Located directly next to the subway and the 1972 Olympic village, the BMW complex is an easy day trip from the center of Munich, and get ready to spend a whole day there. When you exit the train the first building you are greeted with is the BMW Welt (German for BMW World), which is the ultimate BMW sales floor as well as a stunning architectural achievement, complete with an 800 KWatt solar plant on its roof. The Welt serves as an automobile delivery center as well as an automotive exhibition and event hall. The exterior is enough to amaze visitors, while the interior is more like a touch museum for adults. The complete BMW line is on display, including Nick Heidfeld’s 2007 F1 car (they won’t let you take it for a test drive though, I asked). The Welt also has numerous exhibits that allow visitors to feel, see, hear and interactively experience BMW technology and design. The building also is complete with two specialty shops for BMW fan wear, collectibles and everything F1 team related (Go Kubica!), as well as two restaurants to nourish hungry shoppers.
More after the jump.
While the Welt is free to enter the more interesting BMW home plant and BMW Museum are located directly across the street, as is the BMW company headquarters. At the Welt you can purchase tickets to be taken on a two and a half hour guided tour of the plant, which is well worth the time. Unfortunately they have a strict rule against photos of the plant (you may be working for Mercedes ). The Munich plant assembles roughly 200,000 3-series cars a year, as well as the engines for all other production vehicles, around 300,000 engines. As a guest you follow the complete assembly process from the panel stamping to the point where finished cars are driven onto the roller test bench where they are thoroughly checked for any problems before customer delivery.

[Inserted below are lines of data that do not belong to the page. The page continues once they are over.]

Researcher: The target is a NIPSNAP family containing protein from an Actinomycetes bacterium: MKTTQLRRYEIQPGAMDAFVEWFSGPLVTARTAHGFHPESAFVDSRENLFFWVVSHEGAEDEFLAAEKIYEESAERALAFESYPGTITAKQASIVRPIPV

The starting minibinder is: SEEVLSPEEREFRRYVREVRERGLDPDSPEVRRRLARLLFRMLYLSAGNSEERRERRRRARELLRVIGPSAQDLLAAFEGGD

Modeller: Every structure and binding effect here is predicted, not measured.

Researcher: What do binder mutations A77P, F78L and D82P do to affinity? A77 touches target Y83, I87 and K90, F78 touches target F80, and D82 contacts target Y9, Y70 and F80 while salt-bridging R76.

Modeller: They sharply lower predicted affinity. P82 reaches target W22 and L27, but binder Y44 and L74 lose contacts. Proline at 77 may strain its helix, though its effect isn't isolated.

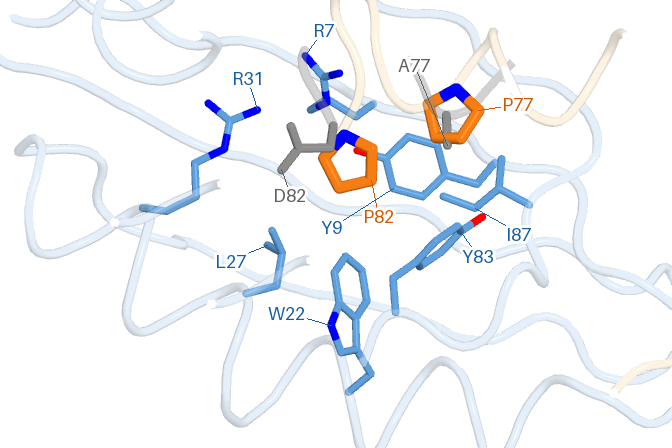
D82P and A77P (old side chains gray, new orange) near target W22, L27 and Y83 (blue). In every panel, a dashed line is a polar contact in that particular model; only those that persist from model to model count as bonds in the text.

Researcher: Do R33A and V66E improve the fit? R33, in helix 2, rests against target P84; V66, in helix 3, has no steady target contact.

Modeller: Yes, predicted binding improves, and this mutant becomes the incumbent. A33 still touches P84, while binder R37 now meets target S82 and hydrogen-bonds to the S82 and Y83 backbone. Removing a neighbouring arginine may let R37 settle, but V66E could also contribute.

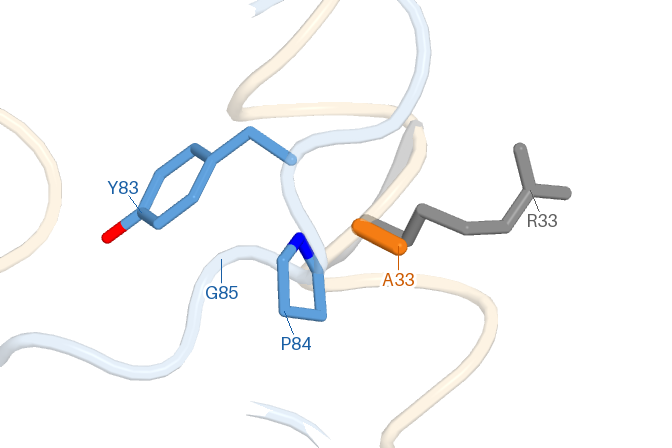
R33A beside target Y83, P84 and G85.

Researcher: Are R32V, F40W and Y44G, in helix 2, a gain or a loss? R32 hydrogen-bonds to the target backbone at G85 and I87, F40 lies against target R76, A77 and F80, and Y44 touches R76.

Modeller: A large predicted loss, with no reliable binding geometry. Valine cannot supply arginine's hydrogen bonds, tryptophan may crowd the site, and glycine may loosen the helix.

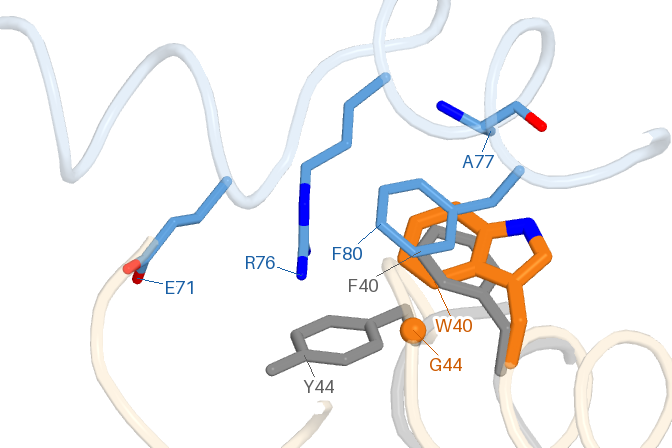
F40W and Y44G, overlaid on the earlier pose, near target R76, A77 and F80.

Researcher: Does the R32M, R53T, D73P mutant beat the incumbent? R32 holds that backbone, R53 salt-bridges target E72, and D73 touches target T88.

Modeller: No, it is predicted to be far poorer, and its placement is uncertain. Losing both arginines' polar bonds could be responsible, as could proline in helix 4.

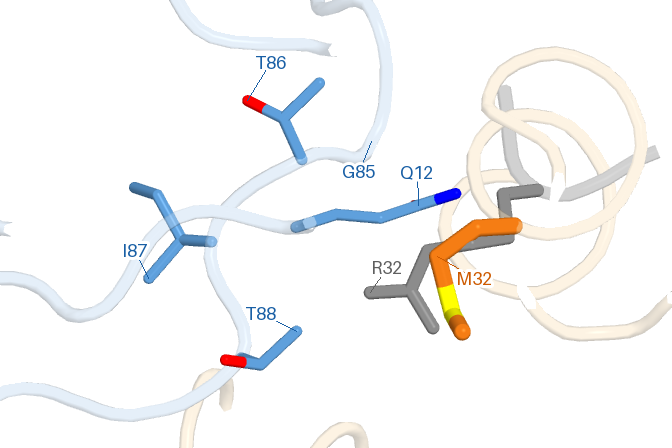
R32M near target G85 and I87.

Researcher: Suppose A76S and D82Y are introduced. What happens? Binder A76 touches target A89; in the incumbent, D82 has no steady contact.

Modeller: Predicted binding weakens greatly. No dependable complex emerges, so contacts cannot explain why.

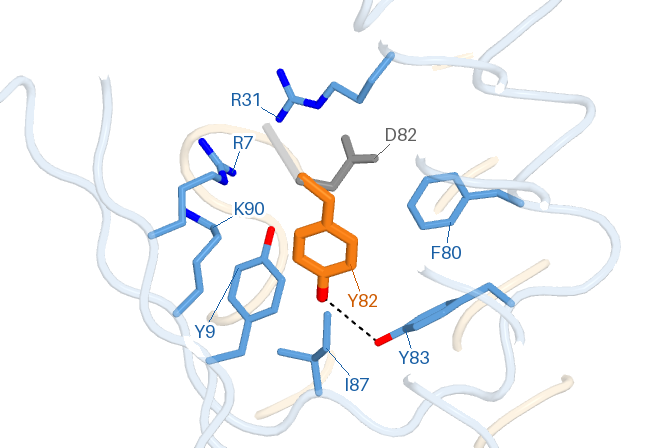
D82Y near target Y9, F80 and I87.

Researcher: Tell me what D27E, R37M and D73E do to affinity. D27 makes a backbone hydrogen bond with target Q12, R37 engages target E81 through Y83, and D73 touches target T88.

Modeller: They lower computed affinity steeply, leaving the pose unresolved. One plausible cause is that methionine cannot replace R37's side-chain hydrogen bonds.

Directly next to the plant is the exceptional BMW museum. Once again it is another magnificent architectural design (I was traveling with a non auto-enthusiast so I was forced to notice the design of the building). As far as the cars go, they have a wonderful collection documenting BMW’s illustrious history. The museum is divided into seven exhibition houses: Design, Company, Motorcycles, Technology, Motor sports, Brand and the Series. Displayed is everything from concept cars (including the amazing Gina light, better known as the car made of fabric) to race cars (including my personal favorite, the 1975 3.0 CSL, beautiful flares) to a collection of motorcycles.